I ended up at Wasser Pain Management Clinic and 3 yrs later she finally did surgery on me. I wasn’t having menstrual pain because I wasn’t getting my period but throughout the years I did end up in the hospital with severe pain that they couldn’t detect why. One test showed fluid in and around my enlarged tube the other showed an enlarged lymphnode in my LRQ and elevated WBC.
Finally when operated on there was a ton of scar tissue and I had a partial bowel obstruction from it but I also had a bowel surgery when I was 7 so I am prone to the Adhesions in that area. My right ovary and ureter were and still are embedded into the pelvic wall. She couldn’t remove them and I am now still having issues with pain there.
They found carbon residue on my bladder flap from the previous surgery which is caused by laser that is why Excision is so important.
Dr.
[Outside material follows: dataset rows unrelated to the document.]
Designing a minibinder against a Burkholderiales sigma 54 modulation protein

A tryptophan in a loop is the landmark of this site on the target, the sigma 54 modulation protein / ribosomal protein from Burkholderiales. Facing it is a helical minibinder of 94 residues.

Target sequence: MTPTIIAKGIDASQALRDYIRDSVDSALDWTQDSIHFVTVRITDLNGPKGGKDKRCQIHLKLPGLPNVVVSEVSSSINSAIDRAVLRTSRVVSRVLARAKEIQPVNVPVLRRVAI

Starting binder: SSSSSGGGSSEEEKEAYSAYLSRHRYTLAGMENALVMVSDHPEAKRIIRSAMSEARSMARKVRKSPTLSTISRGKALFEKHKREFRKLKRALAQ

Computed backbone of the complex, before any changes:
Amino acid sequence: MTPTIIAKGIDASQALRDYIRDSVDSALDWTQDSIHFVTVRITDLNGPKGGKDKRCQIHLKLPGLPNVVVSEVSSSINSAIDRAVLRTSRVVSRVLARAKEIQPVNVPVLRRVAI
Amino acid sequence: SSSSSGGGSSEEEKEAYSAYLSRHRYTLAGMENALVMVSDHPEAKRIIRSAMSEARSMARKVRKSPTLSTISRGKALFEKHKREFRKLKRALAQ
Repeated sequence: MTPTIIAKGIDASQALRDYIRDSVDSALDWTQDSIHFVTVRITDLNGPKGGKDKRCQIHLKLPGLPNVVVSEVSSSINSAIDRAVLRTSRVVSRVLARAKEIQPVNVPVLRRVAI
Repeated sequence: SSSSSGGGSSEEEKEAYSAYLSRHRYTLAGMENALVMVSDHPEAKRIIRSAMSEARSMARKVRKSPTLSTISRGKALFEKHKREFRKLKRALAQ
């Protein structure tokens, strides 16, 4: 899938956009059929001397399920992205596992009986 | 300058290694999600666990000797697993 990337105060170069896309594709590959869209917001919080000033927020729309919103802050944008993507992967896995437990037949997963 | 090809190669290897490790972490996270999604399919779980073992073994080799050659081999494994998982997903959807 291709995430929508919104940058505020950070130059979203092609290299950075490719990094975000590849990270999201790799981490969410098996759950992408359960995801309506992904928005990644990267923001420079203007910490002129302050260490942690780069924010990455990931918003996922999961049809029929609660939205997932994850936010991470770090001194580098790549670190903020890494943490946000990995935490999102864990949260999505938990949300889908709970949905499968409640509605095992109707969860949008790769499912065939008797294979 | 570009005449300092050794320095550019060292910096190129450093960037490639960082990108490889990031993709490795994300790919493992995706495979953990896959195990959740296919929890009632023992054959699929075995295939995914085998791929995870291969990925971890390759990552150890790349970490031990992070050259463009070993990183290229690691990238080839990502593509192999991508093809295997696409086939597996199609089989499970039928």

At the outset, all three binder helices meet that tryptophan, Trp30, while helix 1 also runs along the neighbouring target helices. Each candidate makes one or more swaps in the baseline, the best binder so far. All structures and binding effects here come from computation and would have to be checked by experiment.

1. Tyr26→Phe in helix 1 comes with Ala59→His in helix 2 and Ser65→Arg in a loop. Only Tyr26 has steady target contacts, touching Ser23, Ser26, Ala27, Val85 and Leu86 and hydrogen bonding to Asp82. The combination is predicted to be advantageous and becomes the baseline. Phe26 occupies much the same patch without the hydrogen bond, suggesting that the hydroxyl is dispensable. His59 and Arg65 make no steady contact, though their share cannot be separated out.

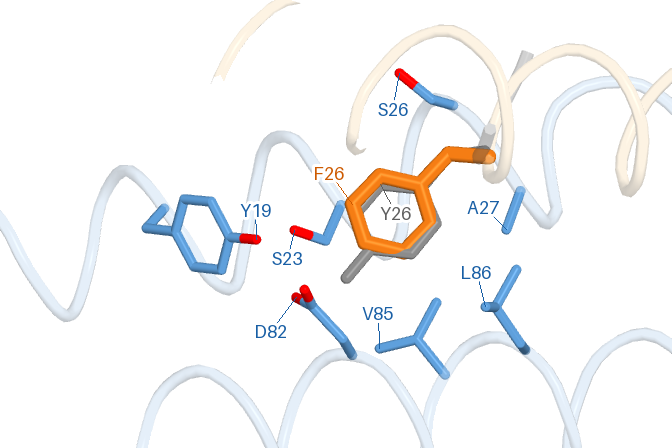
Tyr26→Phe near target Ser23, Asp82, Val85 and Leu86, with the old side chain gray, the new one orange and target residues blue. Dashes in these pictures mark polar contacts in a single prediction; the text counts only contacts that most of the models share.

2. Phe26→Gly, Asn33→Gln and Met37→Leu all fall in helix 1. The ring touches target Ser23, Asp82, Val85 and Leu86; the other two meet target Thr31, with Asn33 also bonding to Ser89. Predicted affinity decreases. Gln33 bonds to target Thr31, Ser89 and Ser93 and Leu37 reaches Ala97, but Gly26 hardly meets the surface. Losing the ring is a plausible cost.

Redwine said the carbon residue is like having a splinter and that is what can cause the pain people feel is Endo returning.
Behind the Cul-de-sac there was superficial Endo and that was removed. Also the wording that was put on my surgery paperwork was either poorly written by an intern or it is possible it wasn’t Endo that they found as per Dr. Redwine as I asked him his opinion on my results.
So for me I had severe Deep infiltrating Endometriosis (DIE)Stage IV in 2007 and with all the treatments and suppression on my period I experienced limited pain. I mean I can barely remember how painful the pain was because it has been so long and my first surgery was done by someone who knew what he was doing.
For the first time recently I came off the pill for Thyroid testing and my first period in 7 yrs was insane.
So for me I really don’t think Lupron does anything but suppress your periods and if after your surgery you can take something less powerful like a low dose BCP everyday without missing a day so you don’t get your period than I think you would be better off.
A doctor will always tell you to take Lupron and I am not telling you not to I am just letting you know my experience and my thoughts. Everyone reacts to it differently.